FETÖ elebaşı Fethullah Gülen ve Alman vakıflarına yönelik çalışmalarını yürütürken 18 Aralık 2002’de uğradığı suikast sonucu katledilen cumhuriyet aydını Doç. Dr. Hablemitoğlu suikastının zanlılarından olan ve kırmızı bültenle aranan Nuri Gökhan Bozkır, Ukrayna’da yakalanarak Türkiye’ye getirildi ve şubat ayında tutuklandı. Bozkır’ın akabinde genişletilen soruşturmada, FETÖ’nün Ergenekon kumpası kapsamı yargılanan emekli Albay Mustafa Levent Göktaş hala aranıyor. 15 Temmuz darbe teşebbüsünün akabinde raftan indirilen belgeye, 11-21 Ekim 2016’da eklenen üç şahit sözü ise tekrar tartışılmaya başlandı. Bu tabirlerde, Enver Altaylı-Hablemitoğlu müsabakası, Hablemitoğlu-Gül görüşmesi ve Özcan ile Hablemitoğlu’nun görüştüğü tezi öne çıktı.
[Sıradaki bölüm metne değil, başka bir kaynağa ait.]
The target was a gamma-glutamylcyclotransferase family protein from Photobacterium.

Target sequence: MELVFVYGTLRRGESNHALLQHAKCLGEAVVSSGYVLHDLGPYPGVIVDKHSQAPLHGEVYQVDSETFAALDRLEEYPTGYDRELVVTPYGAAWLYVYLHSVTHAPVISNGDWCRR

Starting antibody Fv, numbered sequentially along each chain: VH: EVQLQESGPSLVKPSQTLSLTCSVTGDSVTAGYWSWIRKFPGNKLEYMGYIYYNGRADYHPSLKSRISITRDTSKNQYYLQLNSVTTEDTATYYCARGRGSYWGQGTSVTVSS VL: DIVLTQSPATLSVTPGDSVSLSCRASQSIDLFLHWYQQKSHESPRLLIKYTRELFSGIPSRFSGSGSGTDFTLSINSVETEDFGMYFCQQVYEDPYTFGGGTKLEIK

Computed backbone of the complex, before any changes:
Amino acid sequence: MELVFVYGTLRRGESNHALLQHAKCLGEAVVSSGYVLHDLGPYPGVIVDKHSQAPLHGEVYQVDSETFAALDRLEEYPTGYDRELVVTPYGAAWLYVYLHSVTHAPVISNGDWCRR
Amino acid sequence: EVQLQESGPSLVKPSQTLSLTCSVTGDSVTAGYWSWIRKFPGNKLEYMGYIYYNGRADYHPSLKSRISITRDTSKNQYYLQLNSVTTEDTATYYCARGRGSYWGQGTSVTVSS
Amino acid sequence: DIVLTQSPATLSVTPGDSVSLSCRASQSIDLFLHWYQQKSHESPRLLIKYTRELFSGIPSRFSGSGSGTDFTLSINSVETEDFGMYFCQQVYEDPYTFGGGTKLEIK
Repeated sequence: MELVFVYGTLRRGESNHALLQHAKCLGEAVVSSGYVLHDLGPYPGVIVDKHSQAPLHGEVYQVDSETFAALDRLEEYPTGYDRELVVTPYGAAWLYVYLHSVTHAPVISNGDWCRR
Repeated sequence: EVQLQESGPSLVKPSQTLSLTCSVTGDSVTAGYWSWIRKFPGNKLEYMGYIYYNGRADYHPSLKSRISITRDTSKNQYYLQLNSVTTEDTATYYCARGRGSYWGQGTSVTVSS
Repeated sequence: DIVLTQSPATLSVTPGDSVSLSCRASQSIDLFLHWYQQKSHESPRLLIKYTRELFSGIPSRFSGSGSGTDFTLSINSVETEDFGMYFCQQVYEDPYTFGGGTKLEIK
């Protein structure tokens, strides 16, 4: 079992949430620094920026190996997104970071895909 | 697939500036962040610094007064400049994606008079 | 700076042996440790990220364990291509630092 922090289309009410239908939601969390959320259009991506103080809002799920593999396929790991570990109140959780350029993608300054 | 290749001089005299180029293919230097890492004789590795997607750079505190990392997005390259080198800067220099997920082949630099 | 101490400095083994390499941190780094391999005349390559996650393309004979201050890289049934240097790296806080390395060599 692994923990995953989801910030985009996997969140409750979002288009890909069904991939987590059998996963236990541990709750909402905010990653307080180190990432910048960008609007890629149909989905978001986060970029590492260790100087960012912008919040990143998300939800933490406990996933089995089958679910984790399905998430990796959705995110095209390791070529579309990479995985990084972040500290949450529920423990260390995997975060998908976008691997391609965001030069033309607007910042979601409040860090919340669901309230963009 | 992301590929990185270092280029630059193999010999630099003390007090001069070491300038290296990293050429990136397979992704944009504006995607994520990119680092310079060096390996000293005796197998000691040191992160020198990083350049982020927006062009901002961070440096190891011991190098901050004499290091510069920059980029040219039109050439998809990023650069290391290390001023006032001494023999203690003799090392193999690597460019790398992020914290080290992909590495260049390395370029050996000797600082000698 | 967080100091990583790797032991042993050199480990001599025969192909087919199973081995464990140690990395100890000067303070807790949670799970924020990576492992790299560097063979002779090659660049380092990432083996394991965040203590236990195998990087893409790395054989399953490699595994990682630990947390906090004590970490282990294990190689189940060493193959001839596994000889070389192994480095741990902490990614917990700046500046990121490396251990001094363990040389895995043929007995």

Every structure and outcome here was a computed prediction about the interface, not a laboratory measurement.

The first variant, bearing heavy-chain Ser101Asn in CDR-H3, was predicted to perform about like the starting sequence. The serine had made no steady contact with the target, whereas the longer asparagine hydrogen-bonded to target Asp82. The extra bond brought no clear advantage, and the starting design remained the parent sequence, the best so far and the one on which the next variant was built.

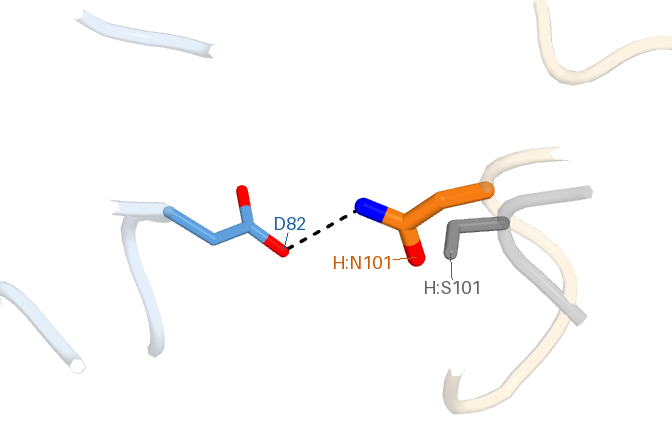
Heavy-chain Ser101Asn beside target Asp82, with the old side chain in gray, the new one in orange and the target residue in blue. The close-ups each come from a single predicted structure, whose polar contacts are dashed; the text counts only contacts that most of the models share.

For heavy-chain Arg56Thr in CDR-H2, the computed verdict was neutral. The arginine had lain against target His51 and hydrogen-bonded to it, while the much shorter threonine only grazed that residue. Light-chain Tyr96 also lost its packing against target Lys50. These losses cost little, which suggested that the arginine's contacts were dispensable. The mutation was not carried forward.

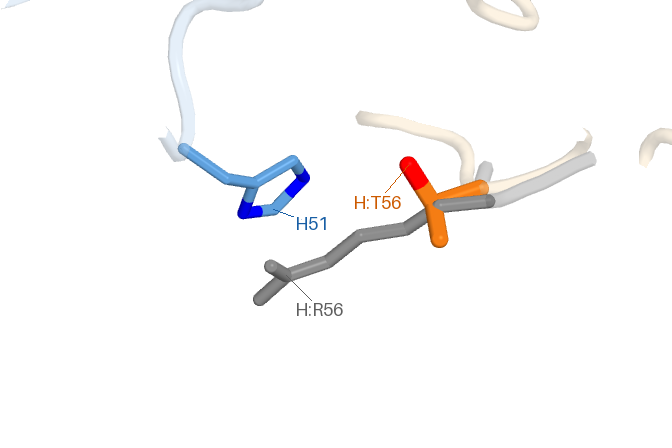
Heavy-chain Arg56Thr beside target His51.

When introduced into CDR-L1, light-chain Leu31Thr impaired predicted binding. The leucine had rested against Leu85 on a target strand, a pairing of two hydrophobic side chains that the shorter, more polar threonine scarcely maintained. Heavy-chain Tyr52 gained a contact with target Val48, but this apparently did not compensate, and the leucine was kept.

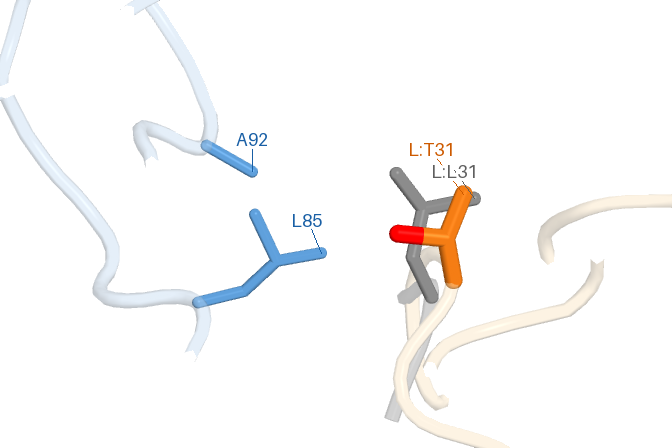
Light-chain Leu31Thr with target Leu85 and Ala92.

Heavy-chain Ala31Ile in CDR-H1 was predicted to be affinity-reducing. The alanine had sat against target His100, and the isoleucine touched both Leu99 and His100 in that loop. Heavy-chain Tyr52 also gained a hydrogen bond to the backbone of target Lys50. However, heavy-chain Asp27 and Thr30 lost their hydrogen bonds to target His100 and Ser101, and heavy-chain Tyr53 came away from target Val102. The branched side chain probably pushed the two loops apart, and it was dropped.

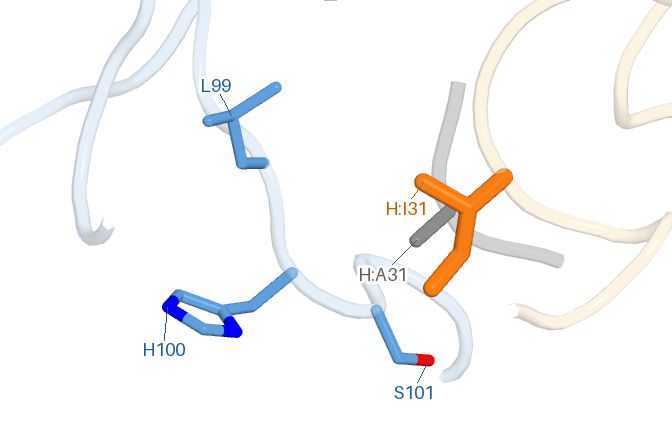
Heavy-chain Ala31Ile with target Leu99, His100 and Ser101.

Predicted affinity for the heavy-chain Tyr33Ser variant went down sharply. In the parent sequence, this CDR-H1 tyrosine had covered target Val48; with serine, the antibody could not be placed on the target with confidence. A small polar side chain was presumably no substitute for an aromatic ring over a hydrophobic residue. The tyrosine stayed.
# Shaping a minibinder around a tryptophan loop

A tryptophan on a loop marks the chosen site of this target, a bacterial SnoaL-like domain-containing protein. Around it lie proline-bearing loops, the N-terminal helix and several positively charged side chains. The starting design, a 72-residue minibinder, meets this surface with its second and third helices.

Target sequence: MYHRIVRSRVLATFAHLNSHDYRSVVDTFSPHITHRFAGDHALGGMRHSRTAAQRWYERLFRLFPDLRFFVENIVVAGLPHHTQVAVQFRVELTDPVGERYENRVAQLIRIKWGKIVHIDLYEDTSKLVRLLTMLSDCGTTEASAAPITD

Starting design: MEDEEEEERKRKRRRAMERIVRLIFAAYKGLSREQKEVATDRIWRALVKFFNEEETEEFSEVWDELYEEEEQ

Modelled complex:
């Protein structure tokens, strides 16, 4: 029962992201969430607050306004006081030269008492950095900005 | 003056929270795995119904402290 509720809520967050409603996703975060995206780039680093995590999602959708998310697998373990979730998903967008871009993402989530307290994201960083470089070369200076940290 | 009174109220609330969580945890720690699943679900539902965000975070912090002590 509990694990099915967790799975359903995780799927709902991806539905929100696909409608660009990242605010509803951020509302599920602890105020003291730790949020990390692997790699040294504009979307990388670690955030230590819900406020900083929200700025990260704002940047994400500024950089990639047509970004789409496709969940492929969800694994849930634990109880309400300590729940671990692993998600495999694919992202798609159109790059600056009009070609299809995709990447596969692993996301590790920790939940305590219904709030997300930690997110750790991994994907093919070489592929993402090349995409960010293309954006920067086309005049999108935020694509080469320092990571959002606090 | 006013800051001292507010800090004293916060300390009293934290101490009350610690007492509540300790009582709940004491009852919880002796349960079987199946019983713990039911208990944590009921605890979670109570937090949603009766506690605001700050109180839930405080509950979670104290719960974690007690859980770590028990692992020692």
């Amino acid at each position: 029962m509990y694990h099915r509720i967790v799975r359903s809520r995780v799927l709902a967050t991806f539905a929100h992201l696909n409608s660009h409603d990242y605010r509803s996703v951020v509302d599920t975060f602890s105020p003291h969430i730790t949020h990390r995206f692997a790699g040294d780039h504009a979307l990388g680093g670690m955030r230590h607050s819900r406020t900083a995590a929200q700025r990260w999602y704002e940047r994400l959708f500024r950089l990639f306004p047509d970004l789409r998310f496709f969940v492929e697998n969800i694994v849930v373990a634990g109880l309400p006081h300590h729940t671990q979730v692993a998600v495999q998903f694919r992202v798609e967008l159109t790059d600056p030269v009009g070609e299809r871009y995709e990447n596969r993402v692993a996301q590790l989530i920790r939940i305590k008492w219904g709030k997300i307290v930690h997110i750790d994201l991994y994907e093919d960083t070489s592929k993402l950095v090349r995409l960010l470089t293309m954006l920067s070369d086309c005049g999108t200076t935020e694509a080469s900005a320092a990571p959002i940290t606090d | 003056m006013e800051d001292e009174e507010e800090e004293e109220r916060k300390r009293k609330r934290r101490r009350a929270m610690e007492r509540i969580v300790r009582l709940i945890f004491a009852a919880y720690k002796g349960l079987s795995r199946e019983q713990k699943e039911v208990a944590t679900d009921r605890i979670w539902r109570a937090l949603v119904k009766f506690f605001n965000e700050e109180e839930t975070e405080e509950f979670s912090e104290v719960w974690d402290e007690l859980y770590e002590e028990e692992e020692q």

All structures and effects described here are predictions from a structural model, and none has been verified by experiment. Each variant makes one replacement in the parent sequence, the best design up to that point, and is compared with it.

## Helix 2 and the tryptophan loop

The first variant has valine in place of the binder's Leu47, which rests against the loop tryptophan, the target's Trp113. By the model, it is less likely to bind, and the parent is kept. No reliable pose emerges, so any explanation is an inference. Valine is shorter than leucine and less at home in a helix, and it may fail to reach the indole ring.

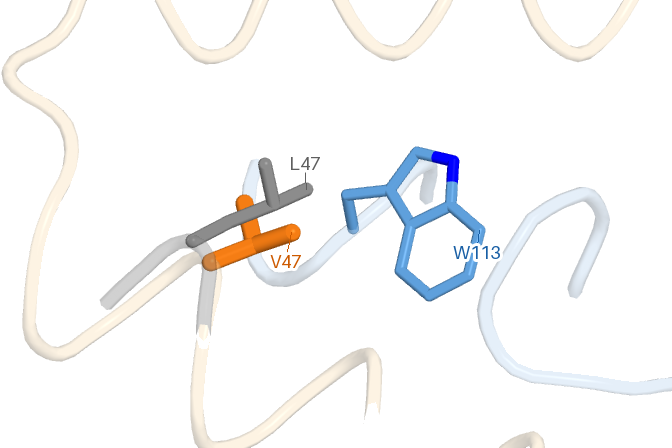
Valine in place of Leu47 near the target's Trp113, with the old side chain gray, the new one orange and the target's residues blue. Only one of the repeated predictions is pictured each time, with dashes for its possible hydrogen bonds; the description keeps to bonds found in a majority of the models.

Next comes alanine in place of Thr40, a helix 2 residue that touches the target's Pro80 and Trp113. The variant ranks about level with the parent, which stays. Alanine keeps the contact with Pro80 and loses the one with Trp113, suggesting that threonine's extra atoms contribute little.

“AMERİKA NE İSTERSE YAPACAĞIZ”
“Hablemitoğlu, Abdullah Gül’e, ‘Amerika’da bir lobi toplantısında ‘Bizi iktidara getiren Amerika ne isterse onu yapacağız’ demişsiniz’ diye bir açıklamada bulunduğunu söyleyince Abdullah Gül çok şaşırdı. Bunun üzerine Hablemitoğlu ısrar etti. Abdullah Gül, ‘Ben o denli bir şey söylemedim’ dedi. Abdullah Gül’e ‘Sen kimlerle toplantı yaptın?’ dedim. ‘Alan Makovsky ve Henri Barkey ile görüştüm’ dedi. Bu bireylerle görüştüğünü kabul etti lakin içeriğinden bahsetmedi. Abdullah Gül, Necip Hablemitoğlu’ndan bu istikamette bir bilgi sahibi olması nedeniyle huzursuz oldu. Aslında şaşırmıştı.”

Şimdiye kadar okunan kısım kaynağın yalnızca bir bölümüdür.